来源: 大公报          发布时间: 2019-05-20

  《逃犯条例》修订提出至今已逾三个月,尽管主流民意支持这一保障港人、堵塞漏洞、彰显公义的举动,然而,在反对派以及外国势力空前集结之下,修例遭到了有组织、有计划的抹黑,导致社会上出现各种各样的杂音。诸如暂缓修例、取消追溯期、设立“日落条款”、“港人港审”等等,持这些观点的,有些人是出于好心和善意,有些人是不明就里地跟风,有些人是“揣着明白装糊涂”,有些人则是为了煽风点火,甚至别有意图、包藏祸心。

  在反对派的推波助澜下,这些似是而非的观点,流布于香港社会,造成一定程度的认识混乱。

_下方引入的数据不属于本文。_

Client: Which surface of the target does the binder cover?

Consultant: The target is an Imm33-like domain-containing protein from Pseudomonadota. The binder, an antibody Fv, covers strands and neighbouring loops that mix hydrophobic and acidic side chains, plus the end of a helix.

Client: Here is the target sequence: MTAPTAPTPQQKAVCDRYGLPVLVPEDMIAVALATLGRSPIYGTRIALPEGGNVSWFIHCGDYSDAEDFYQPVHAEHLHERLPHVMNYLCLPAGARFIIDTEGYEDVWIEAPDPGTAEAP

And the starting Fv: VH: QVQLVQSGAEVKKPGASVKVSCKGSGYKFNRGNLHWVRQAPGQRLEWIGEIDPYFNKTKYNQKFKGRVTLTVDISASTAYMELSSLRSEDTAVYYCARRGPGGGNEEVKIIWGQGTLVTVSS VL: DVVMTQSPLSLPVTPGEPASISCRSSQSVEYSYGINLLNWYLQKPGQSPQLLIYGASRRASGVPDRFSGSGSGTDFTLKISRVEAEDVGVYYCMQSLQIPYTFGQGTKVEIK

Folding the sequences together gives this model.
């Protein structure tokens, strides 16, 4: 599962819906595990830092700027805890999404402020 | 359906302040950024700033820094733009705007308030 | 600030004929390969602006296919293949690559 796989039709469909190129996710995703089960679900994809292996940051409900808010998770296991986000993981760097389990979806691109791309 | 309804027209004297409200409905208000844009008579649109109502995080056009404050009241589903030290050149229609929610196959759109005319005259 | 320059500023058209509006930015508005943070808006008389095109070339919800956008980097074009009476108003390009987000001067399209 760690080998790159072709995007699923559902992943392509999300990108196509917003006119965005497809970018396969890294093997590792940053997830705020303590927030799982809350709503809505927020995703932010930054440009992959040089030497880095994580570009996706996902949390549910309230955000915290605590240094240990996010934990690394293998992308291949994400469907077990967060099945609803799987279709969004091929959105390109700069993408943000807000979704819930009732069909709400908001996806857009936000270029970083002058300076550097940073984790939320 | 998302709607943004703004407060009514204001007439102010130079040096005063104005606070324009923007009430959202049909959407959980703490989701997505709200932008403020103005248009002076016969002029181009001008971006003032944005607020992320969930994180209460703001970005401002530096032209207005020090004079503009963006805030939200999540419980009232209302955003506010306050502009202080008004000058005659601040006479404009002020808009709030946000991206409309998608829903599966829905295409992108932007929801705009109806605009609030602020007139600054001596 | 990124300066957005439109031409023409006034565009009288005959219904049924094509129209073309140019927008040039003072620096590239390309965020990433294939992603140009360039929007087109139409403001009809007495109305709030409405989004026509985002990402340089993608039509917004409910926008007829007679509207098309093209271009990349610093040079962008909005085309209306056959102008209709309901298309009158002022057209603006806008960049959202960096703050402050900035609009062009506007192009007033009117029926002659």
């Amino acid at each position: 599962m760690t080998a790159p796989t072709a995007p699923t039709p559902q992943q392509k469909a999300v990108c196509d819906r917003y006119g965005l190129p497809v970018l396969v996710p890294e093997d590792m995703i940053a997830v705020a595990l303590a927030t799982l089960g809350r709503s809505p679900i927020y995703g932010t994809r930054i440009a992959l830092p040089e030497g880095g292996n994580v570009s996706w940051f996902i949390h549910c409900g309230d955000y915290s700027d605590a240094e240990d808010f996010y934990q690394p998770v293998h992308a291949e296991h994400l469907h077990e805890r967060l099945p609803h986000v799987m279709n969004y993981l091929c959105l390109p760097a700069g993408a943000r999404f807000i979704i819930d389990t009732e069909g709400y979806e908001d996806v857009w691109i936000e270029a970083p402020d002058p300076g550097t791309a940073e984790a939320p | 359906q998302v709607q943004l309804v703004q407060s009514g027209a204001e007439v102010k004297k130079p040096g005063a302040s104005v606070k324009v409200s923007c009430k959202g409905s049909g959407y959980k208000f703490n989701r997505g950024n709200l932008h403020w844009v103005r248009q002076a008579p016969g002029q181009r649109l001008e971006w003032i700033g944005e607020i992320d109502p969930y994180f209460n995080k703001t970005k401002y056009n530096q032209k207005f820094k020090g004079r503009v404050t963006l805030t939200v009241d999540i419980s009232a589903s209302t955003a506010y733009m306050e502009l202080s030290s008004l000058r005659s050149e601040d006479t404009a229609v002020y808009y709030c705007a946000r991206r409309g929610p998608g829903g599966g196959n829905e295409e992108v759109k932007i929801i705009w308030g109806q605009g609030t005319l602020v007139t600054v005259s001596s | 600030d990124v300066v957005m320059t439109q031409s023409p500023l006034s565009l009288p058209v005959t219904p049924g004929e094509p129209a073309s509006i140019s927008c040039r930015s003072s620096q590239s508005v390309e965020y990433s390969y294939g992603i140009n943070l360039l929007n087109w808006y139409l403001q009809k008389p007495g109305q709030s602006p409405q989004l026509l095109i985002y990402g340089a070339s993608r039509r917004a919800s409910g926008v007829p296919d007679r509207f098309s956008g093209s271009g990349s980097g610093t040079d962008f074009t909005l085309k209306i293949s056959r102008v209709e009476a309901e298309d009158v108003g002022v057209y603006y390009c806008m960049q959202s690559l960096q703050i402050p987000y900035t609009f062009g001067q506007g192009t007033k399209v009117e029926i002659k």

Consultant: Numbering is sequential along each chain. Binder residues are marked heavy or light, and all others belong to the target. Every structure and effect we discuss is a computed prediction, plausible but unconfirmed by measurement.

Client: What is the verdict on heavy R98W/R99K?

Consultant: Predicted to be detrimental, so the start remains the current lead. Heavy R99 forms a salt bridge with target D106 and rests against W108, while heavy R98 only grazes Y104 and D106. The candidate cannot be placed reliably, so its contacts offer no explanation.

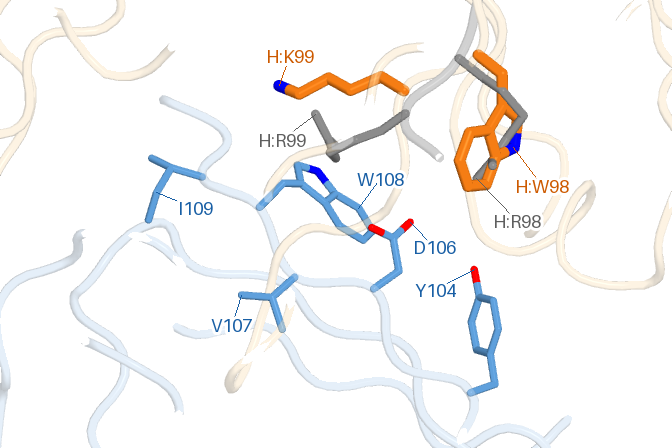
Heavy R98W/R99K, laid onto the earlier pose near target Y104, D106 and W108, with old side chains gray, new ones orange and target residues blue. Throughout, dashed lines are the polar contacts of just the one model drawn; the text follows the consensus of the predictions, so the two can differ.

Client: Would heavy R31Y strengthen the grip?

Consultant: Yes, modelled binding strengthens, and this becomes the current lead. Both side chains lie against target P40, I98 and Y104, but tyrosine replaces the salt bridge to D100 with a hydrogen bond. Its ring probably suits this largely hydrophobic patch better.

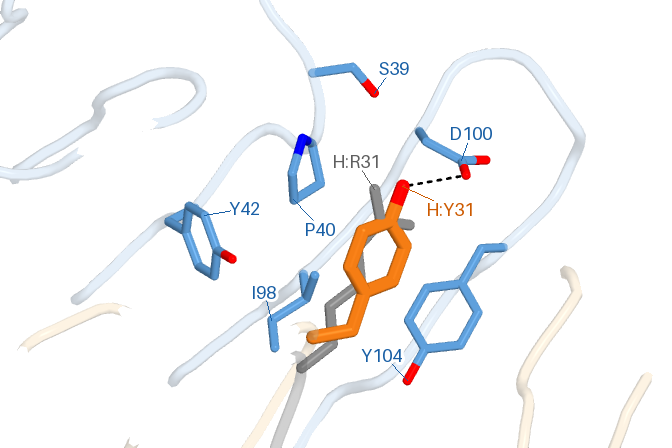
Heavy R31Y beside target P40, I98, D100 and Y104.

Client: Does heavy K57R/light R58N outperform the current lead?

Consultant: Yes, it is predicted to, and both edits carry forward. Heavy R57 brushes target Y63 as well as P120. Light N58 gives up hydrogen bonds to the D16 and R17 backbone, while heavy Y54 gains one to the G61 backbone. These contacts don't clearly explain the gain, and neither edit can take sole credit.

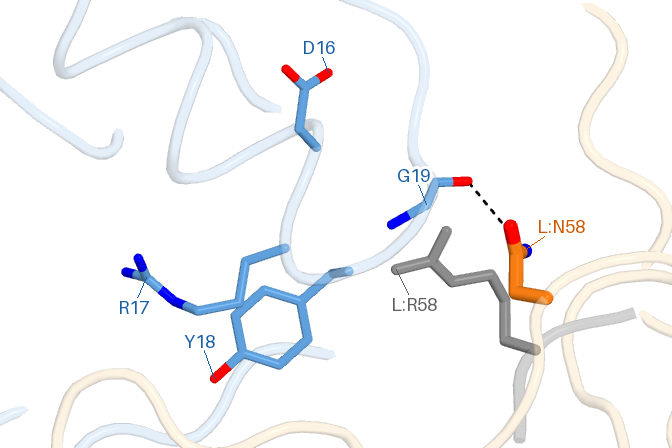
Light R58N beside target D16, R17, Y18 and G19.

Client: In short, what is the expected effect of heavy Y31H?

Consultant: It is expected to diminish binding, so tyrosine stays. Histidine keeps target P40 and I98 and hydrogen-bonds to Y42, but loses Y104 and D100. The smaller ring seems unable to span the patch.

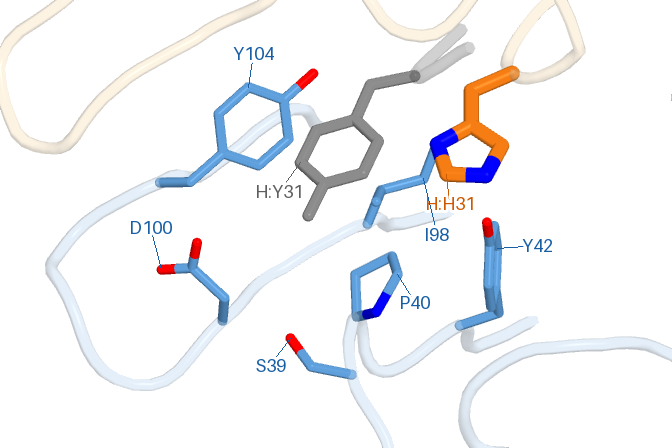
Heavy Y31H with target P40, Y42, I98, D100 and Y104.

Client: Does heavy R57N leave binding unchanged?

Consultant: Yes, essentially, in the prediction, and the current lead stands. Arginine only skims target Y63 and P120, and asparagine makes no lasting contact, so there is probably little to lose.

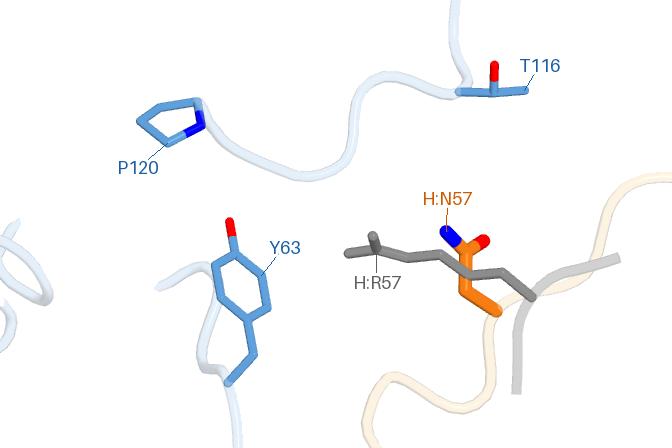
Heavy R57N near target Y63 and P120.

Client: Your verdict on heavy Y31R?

一些观点,猛一看可能在某一方面具有其合理性,然而,只要认真客观分析便会发现,要么不具备现实可行性,要么在法律上不可行,要么根本在前提上就站不住脚。深入来看,或是披着“法律外衣”进行错误诠释,或是打着“反映民意”旗号刻意歪曲事实,或是造谣诬蔑散播恐惧言论,背后都有反对派“为反而反”的不良居心。对于这“七种观点”,必须做出必要的澄清,以利香港社会在修例这个问题上进一步明辨真伪,持有更加理性的态度。

  第一,“暂缓修例”

  不少人和一些媒体都提过这个观点。然而,暂缓修例真的可行吗?首先,今天已是5月20日了,距立法会休会只有不到2个月时间,而逃犯陈同佳最快将于10月释放,如果修例无法通过,则逃犯很可能得不到应有的制裁,这恐怕既非香港社会所愿见的结果,更不符合香港的法治精神。

  其次,一些人所谓的“缓”,未必是真有此意,而是“缓兵之计”,真实想法是“永远不要修例”。从反对派最近采取的一系列有计划有部署的行动看,他们也完全没有一点“缓”的意思,反而越冲越前、越搞越激进、越拖越离谱。市民可以看到,从“文斗拉布”到“武斗拉布”,立法会法案委员会开了四次会都选不出主席,恶劣情况前所未有,其后又进一步弄出所谓的“三方会谈”,意图继续拖延。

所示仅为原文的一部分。